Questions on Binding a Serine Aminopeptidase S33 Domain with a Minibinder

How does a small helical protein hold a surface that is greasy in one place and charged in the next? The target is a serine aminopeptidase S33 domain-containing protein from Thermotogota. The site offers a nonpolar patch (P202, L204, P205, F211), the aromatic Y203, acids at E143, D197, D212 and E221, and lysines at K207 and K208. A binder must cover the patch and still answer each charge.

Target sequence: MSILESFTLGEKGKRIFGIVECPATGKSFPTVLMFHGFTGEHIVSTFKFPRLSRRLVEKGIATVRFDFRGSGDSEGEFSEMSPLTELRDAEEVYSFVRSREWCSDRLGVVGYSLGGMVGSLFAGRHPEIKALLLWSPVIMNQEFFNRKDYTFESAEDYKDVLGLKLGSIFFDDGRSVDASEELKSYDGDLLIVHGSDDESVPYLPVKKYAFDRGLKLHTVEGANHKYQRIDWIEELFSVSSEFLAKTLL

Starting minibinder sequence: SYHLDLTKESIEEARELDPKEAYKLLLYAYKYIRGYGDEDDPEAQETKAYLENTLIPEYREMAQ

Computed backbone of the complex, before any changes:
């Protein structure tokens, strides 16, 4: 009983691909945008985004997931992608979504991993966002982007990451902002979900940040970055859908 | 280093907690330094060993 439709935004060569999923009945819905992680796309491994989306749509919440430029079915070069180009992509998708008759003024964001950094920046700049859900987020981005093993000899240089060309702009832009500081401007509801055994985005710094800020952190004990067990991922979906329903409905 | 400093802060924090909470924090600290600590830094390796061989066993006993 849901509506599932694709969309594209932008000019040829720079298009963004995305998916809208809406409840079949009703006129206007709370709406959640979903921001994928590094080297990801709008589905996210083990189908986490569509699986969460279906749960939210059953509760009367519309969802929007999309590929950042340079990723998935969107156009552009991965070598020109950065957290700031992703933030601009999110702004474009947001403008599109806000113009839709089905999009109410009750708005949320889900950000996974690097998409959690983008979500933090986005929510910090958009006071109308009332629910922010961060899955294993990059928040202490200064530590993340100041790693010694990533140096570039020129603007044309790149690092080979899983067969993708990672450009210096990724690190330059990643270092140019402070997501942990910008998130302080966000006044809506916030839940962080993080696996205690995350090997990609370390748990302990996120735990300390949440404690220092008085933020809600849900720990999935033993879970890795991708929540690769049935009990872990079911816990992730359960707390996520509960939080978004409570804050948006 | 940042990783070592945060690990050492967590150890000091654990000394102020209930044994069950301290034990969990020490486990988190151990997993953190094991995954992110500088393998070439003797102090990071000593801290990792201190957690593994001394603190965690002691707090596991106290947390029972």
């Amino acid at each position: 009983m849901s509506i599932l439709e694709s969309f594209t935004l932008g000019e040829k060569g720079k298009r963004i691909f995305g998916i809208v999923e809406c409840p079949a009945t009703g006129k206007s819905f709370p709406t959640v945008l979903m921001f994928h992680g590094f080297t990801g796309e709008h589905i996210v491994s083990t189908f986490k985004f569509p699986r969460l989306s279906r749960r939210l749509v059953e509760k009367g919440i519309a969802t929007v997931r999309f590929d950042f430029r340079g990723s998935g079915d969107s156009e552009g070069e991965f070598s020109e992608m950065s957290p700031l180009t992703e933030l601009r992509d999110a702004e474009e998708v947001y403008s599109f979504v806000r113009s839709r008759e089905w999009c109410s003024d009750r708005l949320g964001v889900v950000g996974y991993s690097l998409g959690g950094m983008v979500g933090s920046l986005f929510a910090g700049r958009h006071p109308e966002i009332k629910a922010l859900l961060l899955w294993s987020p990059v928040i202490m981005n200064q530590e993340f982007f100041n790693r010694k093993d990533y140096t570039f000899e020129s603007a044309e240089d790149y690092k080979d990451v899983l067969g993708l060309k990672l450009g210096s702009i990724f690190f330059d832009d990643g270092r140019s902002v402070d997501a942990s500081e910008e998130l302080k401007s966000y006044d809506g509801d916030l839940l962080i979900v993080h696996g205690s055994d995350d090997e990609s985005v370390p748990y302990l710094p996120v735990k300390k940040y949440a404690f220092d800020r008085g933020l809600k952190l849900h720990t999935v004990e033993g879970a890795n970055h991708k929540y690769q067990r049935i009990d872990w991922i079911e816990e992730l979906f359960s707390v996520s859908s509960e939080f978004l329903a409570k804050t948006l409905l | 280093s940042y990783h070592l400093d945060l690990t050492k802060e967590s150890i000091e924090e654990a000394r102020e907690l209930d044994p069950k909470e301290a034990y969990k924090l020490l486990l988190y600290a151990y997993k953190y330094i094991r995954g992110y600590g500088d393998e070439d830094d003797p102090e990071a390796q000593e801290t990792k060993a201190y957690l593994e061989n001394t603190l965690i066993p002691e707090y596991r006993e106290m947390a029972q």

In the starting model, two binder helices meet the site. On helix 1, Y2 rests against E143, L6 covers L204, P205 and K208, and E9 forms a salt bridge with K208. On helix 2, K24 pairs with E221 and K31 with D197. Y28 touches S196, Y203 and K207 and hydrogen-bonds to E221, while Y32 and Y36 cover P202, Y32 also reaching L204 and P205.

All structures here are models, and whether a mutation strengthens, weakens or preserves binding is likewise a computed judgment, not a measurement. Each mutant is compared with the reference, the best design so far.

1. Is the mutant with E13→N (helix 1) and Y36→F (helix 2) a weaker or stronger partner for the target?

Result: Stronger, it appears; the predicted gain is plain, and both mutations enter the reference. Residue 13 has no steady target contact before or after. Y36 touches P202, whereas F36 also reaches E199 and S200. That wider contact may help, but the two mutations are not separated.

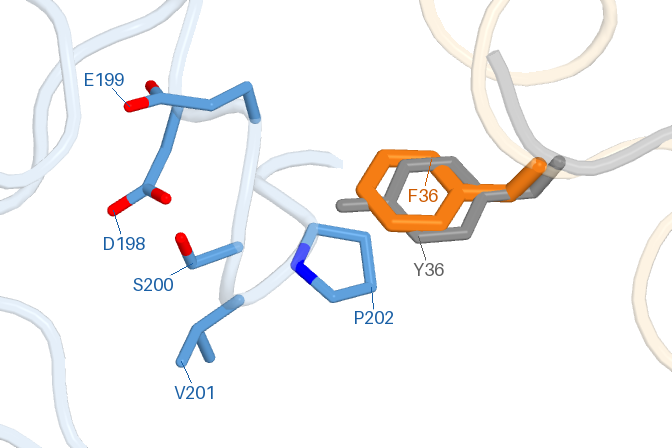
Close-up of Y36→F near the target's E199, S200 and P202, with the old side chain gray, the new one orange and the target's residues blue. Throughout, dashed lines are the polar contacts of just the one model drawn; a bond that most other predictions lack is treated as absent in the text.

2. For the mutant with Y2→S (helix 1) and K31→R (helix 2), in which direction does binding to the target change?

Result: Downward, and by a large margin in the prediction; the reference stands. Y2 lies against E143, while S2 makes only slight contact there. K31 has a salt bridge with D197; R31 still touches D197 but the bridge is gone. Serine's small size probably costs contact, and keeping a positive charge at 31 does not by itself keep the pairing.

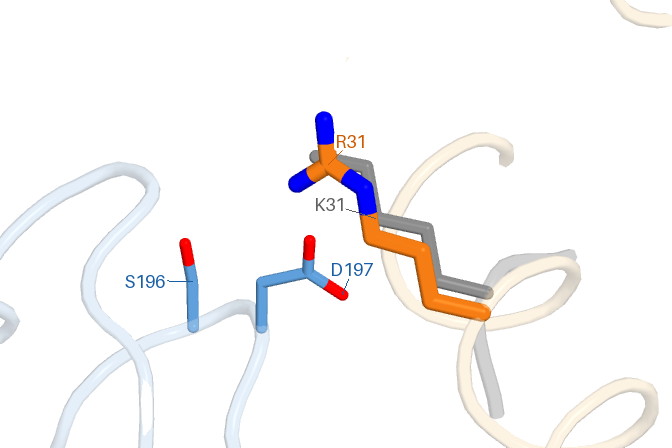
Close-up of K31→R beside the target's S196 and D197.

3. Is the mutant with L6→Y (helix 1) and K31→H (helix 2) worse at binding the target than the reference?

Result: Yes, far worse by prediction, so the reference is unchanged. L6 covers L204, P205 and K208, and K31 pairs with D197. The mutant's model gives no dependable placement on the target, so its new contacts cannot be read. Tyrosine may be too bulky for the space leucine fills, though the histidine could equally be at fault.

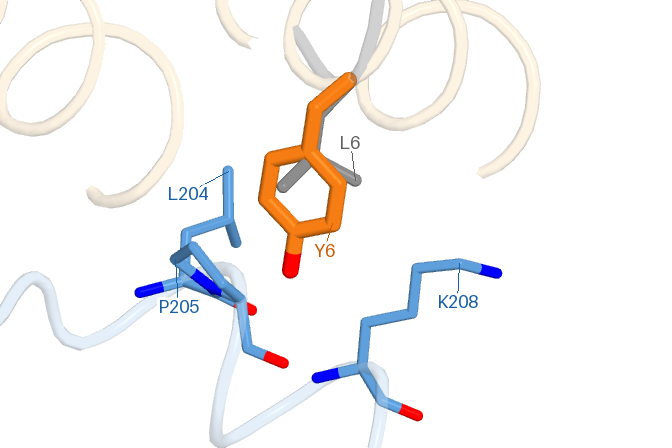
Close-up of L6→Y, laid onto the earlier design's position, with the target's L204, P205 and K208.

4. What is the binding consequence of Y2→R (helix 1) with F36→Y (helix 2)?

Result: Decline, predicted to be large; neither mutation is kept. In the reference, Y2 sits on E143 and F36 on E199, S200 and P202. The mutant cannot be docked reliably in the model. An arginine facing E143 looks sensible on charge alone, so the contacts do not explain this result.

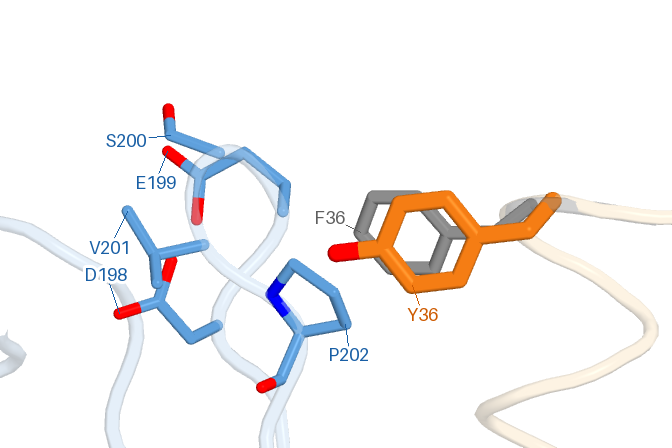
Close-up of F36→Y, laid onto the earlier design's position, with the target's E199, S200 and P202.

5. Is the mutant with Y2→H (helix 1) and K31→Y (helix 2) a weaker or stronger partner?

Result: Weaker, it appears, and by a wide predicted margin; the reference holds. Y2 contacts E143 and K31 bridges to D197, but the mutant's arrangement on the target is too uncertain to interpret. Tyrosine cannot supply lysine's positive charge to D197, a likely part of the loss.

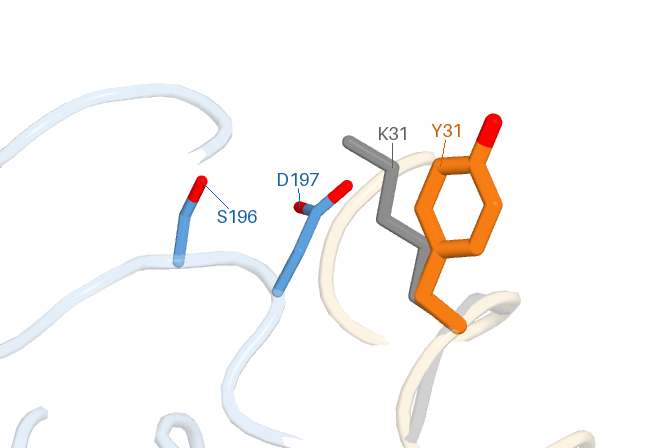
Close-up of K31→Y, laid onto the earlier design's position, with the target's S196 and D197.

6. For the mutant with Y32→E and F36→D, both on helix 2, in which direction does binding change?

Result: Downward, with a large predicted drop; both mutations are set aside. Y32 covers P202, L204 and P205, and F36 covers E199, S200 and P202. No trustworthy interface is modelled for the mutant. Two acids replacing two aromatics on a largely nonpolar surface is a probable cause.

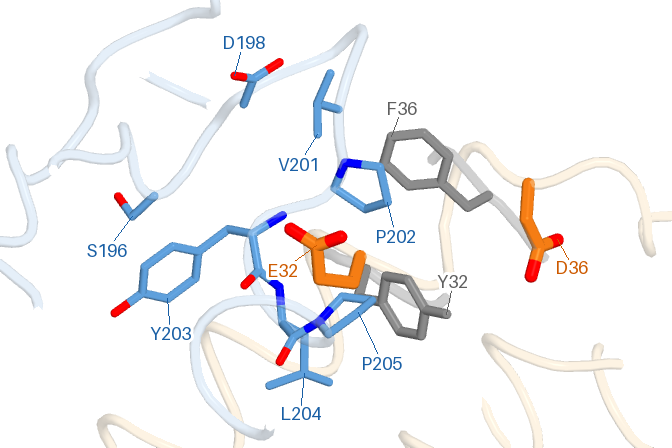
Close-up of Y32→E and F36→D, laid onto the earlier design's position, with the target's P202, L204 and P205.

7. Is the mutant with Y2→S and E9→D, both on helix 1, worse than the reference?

**********

● **AIM OF THE TASK**
Scan the material line by line and report each one that contains "which".

● **COMPLETED EXERCISE**
2. For the mutant with Y2→S (helix 1) and K31→R (helix 2), in which direction does binding to the target change?
6. For the mutant with Y32→E and F36→D, both on helix 2, in which direction does binding change?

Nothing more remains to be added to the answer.